*** Opening of Information ***

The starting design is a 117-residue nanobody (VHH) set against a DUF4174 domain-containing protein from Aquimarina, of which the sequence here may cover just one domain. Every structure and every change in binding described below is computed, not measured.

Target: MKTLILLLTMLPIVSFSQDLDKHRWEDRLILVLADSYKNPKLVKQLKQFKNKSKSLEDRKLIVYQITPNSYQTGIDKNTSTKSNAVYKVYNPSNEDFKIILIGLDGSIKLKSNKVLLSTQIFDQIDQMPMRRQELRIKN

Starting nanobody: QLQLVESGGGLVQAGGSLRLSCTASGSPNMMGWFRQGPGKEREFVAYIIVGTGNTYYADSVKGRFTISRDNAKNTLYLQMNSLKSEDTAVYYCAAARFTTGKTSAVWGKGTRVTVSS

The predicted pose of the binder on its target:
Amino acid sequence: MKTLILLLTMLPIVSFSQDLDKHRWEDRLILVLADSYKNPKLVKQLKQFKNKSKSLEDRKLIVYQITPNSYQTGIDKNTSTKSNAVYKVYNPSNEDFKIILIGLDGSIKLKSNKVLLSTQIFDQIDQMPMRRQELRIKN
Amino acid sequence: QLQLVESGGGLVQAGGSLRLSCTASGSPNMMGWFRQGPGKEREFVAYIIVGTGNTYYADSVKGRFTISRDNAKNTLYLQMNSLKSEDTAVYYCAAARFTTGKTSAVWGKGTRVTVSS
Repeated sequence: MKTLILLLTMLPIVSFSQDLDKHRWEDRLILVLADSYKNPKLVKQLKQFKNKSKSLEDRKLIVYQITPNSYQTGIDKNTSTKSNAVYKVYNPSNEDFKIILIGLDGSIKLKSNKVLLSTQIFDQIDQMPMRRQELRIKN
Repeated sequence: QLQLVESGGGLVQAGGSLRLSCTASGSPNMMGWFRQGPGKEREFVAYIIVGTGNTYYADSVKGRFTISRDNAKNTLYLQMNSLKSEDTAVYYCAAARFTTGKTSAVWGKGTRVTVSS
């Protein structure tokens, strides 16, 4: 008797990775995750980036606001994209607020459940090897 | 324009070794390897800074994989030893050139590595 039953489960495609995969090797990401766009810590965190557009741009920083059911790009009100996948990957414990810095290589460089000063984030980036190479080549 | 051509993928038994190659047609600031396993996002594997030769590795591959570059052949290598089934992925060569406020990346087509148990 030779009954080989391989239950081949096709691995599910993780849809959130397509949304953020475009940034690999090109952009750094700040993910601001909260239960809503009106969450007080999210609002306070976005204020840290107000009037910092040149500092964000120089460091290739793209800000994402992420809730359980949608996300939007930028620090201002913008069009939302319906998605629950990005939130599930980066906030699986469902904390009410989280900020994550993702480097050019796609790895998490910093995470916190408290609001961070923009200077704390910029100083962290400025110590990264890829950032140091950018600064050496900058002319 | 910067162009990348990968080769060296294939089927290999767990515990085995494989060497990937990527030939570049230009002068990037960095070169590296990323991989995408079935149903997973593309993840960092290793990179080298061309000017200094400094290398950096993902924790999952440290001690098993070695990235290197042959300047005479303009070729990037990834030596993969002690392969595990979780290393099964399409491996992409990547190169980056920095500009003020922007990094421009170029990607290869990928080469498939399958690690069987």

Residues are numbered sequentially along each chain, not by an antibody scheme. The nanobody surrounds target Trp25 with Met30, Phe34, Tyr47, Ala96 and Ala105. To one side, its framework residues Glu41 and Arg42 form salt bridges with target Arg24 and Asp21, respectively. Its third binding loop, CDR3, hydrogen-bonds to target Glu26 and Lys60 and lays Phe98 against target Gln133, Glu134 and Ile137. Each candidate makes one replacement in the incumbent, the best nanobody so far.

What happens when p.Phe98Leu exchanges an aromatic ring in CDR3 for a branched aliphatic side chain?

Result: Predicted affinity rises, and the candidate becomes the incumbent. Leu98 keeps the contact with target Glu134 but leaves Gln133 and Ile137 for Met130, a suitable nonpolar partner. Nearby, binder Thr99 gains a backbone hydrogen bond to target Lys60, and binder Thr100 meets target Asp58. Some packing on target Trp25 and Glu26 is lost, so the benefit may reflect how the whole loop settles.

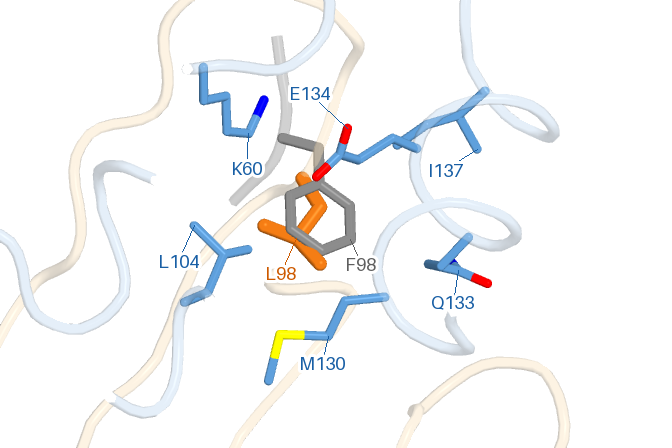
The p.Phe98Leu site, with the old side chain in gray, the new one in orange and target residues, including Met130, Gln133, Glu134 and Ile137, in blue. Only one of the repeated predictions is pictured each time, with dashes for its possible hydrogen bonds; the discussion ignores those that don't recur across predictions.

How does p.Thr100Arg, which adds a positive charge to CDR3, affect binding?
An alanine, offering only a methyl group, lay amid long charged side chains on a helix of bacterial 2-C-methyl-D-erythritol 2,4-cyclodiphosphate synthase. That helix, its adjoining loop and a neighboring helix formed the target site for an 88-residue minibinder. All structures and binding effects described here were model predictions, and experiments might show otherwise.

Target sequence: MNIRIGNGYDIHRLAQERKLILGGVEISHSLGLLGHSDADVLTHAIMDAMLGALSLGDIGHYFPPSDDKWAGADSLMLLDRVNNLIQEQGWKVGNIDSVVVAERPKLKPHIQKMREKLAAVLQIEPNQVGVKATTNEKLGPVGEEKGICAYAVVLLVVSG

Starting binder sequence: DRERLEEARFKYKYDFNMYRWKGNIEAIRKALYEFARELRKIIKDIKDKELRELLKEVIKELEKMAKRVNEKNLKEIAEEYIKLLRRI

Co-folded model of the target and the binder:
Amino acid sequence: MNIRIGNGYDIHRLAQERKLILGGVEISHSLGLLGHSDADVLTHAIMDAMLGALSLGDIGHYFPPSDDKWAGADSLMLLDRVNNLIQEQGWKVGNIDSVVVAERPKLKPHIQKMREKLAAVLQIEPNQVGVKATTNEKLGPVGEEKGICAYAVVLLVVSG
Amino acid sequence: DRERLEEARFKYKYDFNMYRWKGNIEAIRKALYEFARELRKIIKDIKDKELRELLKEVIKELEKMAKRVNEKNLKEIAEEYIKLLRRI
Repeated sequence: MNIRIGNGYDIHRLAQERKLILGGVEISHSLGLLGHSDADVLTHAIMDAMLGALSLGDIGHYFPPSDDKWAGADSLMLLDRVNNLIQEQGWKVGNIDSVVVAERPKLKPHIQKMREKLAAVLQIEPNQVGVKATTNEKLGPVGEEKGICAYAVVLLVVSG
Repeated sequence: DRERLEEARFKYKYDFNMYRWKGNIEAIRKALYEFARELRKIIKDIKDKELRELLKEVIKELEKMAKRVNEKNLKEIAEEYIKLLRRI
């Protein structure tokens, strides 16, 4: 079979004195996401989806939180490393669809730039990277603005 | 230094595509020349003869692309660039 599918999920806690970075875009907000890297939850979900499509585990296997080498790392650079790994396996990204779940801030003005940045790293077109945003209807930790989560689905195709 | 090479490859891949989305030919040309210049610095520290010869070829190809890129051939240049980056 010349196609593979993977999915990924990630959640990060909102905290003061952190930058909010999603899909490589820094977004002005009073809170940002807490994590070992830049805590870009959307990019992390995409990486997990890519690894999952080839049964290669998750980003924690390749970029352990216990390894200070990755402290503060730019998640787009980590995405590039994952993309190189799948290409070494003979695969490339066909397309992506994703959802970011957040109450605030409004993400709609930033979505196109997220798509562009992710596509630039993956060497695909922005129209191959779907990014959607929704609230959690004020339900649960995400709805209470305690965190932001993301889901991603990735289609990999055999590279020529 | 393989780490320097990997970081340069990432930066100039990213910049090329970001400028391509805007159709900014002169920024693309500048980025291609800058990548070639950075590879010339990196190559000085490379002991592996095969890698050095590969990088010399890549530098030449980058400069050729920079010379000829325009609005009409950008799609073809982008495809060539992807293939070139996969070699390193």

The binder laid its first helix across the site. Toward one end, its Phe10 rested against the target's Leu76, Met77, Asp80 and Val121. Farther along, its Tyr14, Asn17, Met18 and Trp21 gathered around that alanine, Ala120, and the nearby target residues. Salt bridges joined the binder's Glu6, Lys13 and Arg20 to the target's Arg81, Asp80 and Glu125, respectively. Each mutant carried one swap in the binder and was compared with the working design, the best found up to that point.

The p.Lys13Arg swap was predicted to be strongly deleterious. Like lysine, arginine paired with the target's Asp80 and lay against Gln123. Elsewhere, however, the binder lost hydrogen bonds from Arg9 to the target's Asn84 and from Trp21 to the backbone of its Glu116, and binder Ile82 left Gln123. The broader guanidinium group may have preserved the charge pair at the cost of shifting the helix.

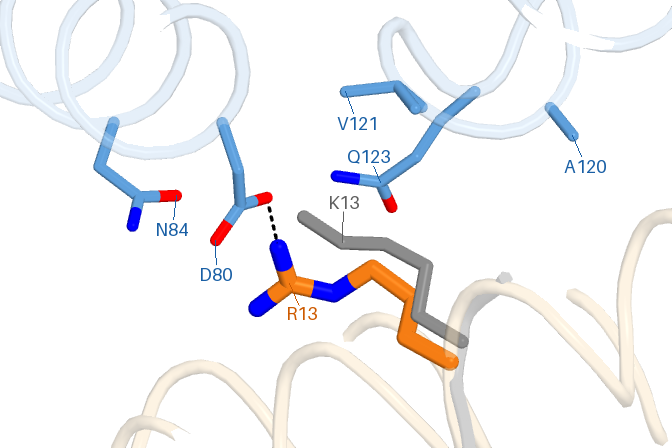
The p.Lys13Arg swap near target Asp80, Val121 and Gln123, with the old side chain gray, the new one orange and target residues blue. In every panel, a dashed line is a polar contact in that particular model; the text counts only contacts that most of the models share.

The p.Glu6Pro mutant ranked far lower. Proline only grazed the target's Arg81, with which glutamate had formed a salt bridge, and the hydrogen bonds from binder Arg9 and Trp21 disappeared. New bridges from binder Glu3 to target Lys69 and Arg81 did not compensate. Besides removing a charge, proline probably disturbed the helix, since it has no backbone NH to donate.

*** Close of Information ***

[Task item]: Your reply must be one number: how many lines of the material hold the string "every".

[Answer section]: 2